Это было очень тяжело, но вскоре мне удалось это сделать. Подняв крышку, я обнаружила всякий старый хлам, вроде какого-то тряпья и желтых газет. Было похоже, что хлам набивали беспорядочно, чтобы наполнить сундук.
Я принялась выкидывать все это из сундука, чтобы обнажить дно, и наконец нашла то, что искала. В красной фланелевой тряпке был завернут детский скелет. Это был скелет Фаины.
Я поняла все, что произошло. Когда в квартиру пришли немцы, каким-то чудом маме Фаины удалось спрятать девочку в сундук. Она надеялась спасти ее жизнь. Немцы забрали всю семью — кроме Фаины. Девочка осталась в квартире, спрятанной в сундуке.
Сундук был вполне большой для того, чтобы в нем спрятался 8 — летний ребенок. Кто знает, сколько времени она провела там. Никто не приходил, чтобы ее вытащить и спасти. Ее семья была мертва. А дворничиха вселилась в квартиру не сразу, лишь спустя несколько дней. Девочка смертельно боялась подать голос, позвать на помощь. А крышка сундука была слишком тяжелой, и изнутри она никак не могла ее открыть. в квартиру же никто не входил — соседи боялись страшное место. И девочка задохнулась в сундуке. Это укрытие стало ее могилой. Она погибла вместе со своей семьей — но только не так, как они.

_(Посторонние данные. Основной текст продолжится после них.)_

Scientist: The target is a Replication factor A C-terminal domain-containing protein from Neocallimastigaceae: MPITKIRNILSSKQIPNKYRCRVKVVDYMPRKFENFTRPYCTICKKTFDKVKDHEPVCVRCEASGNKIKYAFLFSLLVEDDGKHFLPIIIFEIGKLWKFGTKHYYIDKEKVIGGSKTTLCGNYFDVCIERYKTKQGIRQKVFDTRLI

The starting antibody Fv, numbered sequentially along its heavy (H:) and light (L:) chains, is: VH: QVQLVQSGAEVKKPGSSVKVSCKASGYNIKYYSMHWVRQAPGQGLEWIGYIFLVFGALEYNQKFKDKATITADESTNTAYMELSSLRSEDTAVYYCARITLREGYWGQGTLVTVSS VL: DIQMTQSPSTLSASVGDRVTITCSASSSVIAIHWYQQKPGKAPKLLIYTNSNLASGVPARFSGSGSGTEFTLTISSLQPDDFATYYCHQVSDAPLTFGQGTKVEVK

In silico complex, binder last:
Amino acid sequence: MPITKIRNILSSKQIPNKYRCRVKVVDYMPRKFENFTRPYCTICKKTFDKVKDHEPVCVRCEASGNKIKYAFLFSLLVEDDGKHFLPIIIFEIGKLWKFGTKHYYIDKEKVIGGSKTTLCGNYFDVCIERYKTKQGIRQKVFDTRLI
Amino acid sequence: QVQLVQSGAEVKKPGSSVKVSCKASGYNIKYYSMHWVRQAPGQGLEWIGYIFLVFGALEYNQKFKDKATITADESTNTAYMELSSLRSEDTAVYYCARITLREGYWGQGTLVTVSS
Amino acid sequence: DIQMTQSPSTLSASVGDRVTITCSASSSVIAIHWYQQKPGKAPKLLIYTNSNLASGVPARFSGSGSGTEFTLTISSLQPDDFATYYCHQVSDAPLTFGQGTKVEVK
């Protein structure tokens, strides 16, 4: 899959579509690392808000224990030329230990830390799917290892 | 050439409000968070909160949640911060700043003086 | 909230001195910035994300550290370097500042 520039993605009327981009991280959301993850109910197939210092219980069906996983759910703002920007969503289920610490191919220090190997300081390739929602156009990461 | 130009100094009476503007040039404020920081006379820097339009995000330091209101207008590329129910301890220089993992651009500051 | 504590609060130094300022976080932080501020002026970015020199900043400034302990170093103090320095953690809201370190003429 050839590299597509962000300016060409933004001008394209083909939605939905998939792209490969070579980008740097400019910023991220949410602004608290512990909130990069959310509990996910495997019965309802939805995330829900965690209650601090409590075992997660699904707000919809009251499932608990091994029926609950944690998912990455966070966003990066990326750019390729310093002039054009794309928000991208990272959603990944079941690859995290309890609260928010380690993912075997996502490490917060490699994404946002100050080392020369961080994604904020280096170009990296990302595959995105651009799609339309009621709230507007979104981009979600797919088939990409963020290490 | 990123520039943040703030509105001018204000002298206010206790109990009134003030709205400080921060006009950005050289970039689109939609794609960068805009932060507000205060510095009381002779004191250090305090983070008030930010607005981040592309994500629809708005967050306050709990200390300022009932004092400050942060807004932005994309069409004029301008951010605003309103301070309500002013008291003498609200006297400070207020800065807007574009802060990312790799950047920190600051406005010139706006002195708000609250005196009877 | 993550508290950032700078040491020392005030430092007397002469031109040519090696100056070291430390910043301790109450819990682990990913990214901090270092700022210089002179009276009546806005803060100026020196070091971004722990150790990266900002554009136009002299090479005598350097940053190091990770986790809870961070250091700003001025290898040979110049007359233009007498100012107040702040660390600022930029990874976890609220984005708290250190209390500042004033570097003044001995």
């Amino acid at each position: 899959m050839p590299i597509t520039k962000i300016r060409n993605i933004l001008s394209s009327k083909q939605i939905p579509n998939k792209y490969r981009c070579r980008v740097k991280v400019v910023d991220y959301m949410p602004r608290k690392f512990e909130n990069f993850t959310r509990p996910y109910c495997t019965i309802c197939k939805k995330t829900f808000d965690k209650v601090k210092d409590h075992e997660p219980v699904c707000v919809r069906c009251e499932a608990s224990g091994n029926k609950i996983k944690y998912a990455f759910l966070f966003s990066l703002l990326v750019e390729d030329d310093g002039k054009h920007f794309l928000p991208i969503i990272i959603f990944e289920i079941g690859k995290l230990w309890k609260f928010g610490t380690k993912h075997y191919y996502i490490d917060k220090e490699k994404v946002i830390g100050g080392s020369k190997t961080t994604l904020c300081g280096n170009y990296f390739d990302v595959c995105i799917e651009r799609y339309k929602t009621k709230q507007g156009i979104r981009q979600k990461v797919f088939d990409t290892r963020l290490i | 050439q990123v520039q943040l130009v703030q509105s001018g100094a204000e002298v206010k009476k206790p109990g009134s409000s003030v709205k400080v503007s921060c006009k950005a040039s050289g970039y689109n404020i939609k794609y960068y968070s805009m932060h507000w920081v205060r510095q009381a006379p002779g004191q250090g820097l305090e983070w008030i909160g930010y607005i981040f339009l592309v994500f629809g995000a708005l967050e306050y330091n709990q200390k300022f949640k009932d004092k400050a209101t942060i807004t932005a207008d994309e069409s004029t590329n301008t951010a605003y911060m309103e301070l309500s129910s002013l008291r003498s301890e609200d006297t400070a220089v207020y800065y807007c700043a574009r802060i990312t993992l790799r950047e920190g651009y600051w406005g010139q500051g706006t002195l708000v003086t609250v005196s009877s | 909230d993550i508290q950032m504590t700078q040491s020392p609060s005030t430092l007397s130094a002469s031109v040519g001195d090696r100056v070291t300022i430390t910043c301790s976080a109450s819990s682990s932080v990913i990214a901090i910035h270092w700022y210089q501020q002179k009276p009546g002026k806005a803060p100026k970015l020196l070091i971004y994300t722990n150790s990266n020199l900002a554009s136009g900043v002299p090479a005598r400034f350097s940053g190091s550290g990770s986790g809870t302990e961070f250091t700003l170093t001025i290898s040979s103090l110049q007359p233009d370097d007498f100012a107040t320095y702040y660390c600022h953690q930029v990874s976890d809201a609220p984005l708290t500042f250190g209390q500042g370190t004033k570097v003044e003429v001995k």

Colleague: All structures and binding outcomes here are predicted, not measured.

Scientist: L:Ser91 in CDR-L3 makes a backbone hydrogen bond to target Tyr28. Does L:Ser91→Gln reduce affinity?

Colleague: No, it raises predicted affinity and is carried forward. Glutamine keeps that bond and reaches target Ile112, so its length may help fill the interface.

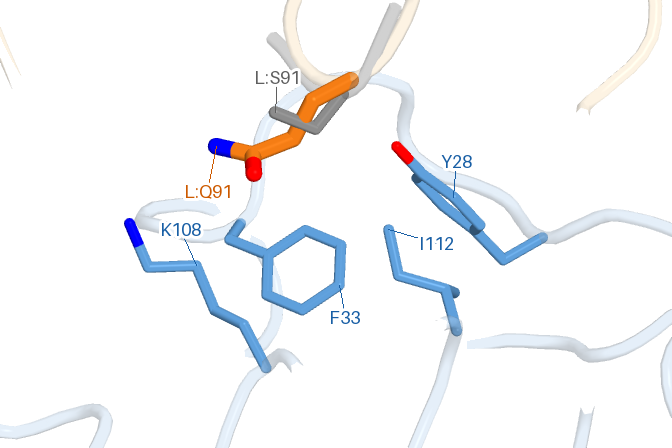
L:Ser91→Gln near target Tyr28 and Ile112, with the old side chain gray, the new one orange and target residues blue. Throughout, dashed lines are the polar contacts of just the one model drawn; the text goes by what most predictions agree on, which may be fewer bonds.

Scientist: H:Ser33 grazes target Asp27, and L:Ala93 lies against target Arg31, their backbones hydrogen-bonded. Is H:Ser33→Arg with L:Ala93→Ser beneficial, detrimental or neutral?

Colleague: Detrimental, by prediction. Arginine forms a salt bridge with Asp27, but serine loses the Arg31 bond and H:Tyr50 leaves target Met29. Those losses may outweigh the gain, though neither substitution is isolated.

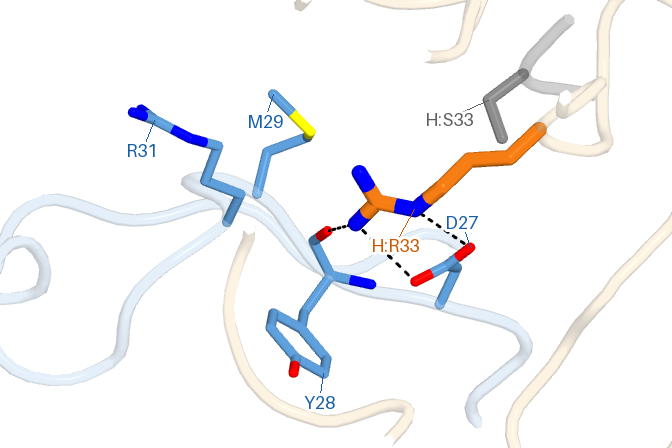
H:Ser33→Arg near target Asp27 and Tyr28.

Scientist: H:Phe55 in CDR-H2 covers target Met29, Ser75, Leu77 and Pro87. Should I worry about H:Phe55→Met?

Дворничиха, скорей всего, обнаружила труп. Но она ничего не могла сделать. Если бы ее застукали с трупом на руках во время войны, ее расстреляли бы за то, что она пыталась укрыть еврейку. А после войны ее обвинили бы в убийстве и расстреляли бы уже сотрудники НКВД. Так и лежал труп Фаины в сундуке, спрятанный так, что никто о нем не знал. Она лишь завернула труп в какую-то ткань, и все время смертельно боялась выйти из квартиры. А страшная тайна из ее прошлого разрушила всю ее жизнь.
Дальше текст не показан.